I hope this album brings reflection, introspection, dancing, playing, swaying and swooning. Conversations, perplexities, inspirations and critiques. But above all else I hope that it brings enjoyment and the hope that just because an Artsist makes a solo album, it doesn't have to turn out sounding like a mayonnaise or soft drink commercial. The Wild Trapeze is Music for Music's sake. Art for Art's sake. I needed to do it to help myself understand what I sound like today in the year 2010. To externalize the noises rumbling around in my heart and mind and decide after the fact what indeed it really is. And what is that? I won't claim to know. I never know or understand what these things mean until long after they've been out and about. Part of Arts' life (beyond it's creation) is to be consumed, interpreted, digested, misinterpreted, vomited up, perceived, then reinterpreted. And even then it's difficult to know for sure. But maybe that is why we keep coming back to it. Because it's something beautiful, engaging, mysterious yet reminiscent, incendiary and soothing all at once. That was a butt load of adjectives in one paragraph.
I can tell you one thing (among others) that it has done for me; it has reminded me, unequivocally, that in my band Incubus, I am blessed to have some of the most fantastic musicians I have ever heard all sharing and warming our mitts around the same campfire. Stepping away from the glow and the familiar smell of the embers has been a wonderfully rewarding experience, but it has revitalized certain growing understandings about my band. Understandings I won't bore you with today, but will hopefully share with you in sound in the months soon to come.
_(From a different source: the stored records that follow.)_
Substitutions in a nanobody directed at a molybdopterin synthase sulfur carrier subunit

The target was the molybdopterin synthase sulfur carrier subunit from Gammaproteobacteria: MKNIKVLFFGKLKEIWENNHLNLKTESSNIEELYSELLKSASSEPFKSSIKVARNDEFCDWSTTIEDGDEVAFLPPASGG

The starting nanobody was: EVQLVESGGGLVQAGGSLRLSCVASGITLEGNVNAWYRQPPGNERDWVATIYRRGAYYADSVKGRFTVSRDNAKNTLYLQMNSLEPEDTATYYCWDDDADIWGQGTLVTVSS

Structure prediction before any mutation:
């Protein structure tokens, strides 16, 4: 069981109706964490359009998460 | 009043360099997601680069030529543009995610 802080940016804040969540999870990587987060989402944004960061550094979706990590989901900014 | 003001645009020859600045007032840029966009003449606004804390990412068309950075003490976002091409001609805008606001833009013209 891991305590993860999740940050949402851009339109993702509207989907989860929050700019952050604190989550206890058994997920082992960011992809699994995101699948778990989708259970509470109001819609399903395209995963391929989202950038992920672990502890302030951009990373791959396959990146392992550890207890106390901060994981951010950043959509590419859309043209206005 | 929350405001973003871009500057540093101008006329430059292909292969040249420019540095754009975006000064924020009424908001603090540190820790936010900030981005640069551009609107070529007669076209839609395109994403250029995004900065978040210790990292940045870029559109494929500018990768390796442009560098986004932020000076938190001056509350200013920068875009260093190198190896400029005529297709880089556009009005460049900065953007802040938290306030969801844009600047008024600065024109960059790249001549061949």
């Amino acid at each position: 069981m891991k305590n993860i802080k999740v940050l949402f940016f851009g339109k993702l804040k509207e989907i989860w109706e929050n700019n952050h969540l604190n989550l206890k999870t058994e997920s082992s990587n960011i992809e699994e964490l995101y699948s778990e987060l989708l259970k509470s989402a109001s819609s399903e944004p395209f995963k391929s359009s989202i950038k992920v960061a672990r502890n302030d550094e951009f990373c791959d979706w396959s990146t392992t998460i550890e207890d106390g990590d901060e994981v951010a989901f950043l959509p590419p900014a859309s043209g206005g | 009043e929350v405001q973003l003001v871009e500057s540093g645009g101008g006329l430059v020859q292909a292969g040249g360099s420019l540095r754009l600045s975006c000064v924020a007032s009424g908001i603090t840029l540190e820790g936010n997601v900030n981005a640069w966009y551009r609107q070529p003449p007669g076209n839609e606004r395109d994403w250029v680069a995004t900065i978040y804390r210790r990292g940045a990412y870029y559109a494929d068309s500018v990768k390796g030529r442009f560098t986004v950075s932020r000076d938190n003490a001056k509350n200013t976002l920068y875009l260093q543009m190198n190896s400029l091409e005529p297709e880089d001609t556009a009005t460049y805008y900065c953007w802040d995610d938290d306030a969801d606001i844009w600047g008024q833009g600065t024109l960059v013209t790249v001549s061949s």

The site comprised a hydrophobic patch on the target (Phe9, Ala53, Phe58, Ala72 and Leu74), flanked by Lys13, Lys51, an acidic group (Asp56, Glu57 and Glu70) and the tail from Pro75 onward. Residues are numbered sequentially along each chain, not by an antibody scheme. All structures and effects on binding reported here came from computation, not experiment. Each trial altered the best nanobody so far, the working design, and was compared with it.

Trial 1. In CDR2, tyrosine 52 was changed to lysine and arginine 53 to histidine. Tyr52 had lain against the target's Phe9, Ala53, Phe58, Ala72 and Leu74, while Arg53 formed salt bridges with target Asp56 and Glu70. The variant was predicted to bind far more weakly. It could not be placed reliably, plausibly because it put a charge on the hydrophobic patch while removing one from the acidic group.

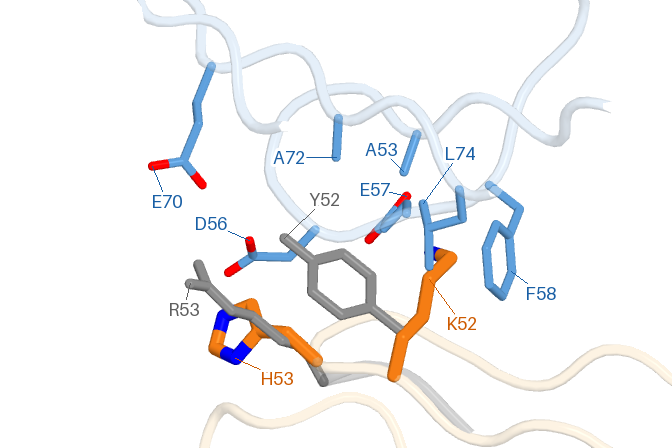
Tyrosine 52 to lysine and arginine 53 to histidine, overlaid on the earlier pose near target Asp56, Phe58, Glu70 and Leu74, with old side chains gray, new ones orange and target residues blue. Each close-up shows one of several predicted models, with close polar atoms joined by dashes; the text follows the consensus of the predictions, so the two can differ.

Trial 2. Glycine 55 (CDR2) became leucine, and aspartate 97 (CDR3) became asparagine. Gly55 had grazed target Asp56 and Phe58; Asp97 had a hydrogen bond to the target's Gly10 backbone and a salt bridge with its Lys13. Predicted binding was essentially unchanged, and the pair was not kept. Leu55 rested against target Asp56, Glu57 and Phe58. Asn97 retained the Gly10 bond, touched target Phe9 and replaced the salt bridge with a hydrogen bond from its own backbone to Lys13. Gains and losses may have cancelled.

I will leave you today with a quote from one of my favorite authors, Tom Robbins. I find that he has summed up some pretty heady details when he wrote, "...Art, like love, is what makes the world forever fresh and new. However, this revitalization cannot be said to be art's purpose. Art revitalizes precisely because it has no purpose. Except to engage our senses. The emancipating jounce of inspired uselessness." Thanks for that Tom. And thank you for reading. I hope you all enjoy what you hear.